Total number of ingredients: 9


  1. Pat tofu dry.
  2. Place oven racks in upper third and lower third of oven. Preheat oven to 425°
  3. Coat 2 large baking sheets with cooking spray. (Use sheets with rims.)
  4. Cut tofu into 1-inch pieces; place in large bowl.
  5. Add 2 Tablespoons of black bean-garlic sauce, 1 Tablespoon of sesame oil, and the sesame seeds. Toss to coat.
  6. Place tofu pieces in a single layer on one baking sheet. (Save the bowl.) Roast tofu on lower rack until browned (25 to 30 minutes), stirring twice.

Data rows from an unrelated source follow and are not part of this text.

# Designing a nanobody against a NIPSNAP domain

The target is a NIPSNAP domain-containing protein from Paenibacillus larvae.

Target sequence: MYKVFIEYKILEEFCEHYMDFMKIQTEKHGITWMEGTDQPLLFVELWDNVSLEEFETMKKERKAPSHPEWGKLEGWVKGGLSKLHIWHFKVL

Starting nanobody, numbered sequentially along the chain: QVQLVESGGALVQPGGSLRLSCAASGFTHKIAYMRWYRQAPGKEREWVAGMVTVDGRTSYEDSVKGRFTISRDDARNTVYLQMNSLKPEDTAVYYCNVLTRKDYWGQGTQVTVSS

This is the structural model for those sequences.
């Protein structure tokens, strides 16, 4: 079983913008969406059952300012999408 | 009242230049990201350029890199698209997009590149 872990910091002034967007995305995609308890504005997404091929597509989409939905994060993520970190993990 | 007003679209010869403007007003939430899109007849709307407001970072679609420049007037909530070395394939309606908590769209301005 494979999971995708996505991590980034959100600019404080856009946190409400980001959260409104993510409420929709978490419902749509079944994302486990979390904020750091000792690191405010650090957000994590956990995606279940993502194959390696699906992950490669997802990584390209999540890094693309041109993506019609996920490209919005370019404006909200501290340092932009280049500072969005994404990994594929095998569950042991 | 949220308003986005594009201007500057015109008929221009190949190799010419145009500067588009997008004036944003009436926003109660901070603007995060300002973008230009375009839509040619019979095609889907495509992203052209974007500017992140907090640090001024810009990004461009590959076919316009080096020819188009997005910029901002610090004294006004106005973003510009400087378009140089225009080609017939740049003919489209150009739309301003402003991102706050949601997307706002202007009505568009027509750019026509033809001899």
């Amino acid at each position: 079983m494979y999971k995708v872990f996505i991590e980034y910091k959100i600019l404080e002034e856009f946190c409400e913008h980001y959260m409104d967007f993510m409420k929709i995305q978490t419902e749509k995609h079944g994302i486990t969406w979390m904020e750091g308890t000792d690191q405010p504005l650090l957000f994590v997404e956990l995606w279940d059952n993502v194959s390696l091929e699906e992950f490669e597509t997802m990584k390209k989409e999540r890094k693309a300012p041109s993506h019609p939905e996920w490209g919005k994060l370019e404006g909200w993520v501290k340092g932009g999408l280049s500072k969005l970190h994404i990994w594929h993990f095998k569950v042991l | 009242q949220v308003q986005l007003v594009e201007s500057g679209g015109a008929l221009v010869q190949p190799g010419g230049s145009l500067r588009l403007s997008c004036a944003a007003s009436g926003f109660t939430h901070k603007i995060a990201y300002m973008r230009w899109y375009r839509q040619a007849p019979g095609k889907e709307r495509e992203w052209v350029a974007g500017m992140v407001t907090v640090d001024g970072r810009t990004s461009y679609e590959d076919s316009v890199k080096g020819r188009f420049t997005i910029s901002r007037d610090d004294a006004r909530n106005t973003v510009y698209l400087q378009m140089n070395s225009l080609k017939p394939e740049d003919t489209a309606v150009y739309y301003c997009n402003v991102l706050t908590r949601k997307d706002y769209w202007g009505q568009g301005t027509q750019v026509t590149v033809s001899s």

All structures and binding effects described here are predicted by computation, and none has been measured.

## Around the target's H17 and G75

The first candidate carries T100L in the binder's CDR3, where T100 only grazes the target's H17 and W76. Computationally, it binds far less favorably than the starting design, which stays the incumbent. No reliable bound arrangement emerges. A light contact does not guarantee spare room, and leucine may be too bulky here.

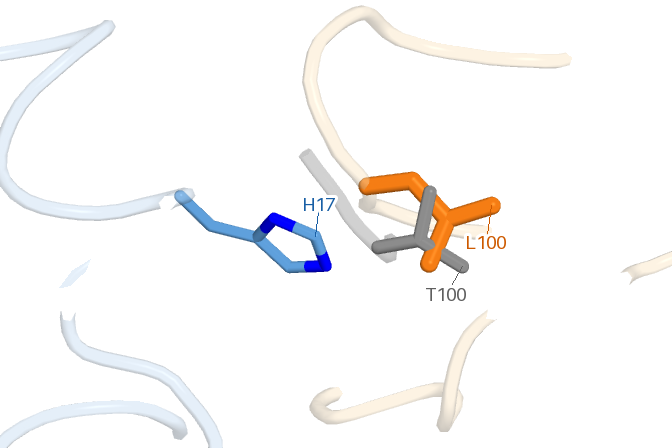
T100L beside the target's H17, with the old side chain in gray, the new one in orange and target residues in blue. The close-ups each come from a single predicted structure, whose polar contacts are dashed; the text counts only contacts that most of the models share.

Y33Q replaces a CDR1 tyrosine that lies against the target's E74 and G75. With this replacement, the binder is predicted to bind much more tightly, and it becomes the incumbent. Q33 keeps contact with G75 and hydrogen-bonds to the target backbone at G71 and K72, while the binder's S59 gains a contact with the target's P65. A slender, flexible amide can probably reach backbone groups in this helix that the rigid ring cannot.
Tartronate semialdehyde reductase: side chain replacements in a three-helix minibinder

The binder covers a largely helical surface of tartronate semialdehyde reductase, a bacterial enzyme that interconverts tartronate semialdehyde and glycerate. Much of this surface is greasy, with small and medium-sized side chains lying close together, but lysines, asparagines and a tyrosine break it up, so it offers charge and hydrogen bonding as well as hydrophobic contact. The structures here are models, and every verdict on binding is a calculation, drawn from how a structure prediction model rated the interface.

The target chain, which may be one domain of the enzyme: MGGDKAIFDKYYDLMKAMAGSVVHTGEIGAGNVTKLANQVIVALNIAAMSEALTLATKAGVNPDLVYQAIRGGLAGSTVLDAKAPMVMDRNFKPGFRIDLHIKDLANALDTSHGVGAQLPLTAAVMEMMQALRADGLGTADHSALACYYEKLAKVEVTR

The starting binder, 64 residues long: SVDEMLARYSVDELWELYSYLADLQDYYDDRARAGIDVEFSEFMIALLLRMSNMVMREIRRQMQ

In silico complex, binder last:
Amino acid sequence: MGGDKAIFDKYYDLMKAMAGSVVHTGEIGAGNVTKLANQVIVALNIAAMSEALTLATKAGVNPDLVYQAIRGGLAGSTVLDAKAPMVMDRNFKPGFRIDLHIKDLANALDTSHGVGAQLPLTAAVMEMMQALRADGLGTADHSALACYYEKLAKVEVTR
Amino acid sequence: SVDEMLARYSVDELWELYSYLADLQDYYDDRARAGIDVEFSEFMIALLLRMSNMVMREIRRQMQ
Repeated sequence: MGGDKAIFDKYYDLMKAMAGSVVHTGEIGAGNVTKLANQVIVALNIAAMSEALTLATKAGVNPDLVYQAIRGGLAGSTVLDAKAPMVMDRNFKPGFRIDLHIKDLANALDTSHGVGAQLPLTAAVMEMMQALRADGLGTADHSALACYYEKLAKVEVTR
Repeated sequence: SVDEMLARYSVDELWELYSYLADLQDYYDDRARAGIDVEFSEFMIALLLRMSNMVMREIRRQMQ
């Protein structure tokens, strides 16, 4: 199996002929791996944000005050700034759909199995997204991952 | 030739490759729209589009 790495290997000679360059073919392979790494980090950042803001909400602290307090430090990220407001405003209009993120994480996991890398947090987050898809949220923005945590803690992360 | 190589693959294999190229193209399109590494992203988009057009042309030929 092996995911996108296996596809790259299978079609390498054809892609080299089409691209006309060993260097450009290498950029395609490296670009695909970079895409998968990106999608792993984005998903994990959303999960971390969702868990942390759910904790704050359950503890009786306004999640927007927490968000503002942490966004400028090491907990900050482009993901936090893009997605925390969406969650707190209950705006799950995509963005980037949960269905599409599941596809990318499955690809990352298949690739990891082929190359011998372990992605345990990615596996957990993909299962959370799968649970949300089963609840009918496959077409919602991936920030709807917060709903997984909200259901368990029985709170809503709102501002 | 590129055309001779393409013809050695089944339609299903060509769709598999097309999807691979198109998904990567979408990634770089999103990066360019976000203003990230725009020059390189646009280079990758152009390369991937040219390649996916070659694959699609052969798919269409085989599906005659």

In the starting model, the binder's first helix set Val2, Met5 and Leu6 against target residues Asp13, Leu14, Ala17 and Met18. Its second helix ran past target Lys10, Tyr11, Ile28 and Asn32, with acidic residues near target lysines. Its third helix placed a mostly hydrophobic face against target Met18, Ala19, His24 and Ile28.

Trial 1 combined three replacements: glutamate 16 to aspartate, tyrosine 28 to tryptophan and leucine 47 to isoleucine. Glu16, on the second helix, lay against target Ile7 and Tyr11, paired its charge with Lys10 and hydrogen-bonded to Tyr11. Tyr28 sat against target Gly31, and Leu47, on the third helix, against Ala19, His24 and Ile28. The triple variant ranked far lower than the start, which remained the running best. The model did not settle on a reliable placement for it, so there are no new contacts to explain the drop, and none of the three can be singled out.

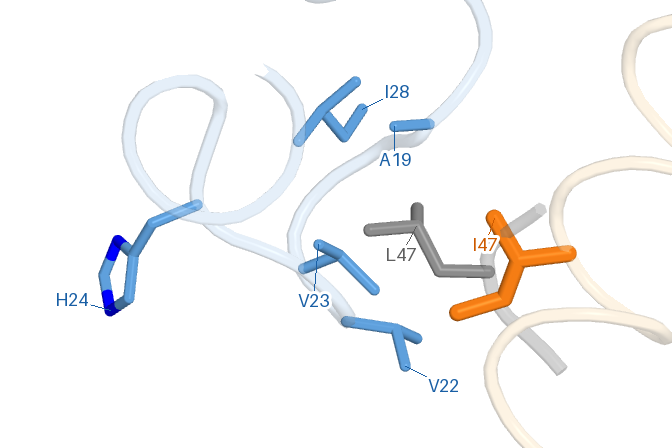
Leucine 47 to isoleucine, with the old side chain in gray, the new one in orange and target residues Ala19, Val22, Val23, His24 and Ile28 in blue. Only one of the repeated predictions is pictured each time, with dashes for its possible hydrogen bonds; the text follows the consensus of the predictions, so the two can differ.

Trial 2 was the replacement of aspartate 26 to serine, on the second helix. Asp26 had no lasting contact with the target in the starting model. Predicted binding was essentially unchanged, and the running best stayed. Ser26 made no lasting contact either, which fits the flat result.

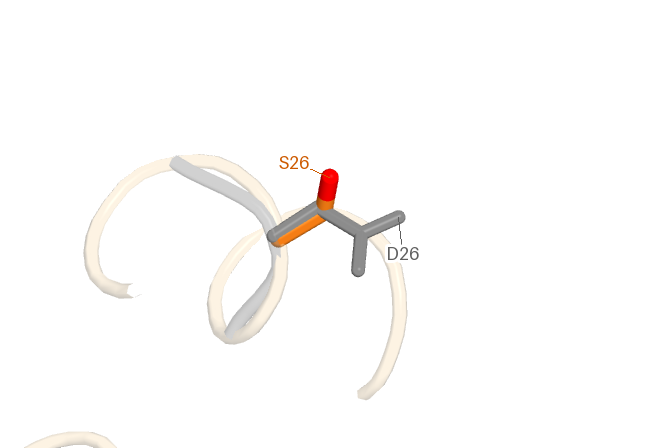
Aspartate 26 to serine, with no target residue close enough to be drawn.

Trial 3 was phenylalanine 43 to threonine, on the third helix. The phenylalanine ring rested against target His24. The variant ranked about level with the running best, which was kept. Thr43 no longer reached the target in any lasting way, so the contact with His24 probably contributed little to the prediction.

  7. While tofu is roasting, combine cabbage, mushrooms, scallion pieces, remaining ½ Tablespoon black bean-garlic sauce, and remaining 1 Tablespoon sesame oil in bowl saved from step 6.
  8. Spread vegetables on second baking sheet.
  9. When tofu has roasted 10 minutes, place sheet with vegetables on upper rack. Roast until tender (about 20 minutes), stirring once or twice.
  10. Spoon tofu over vegetables, drizzle with rice wine (or sherry) and hot sauce. Stir to combine. Garnish with scallion greens.


Black bean-garlic sauce and Shao Hsing (Shaoxing) rice wine can be found in Asian markets or in Asian foods sections of well-supplied grocery stores.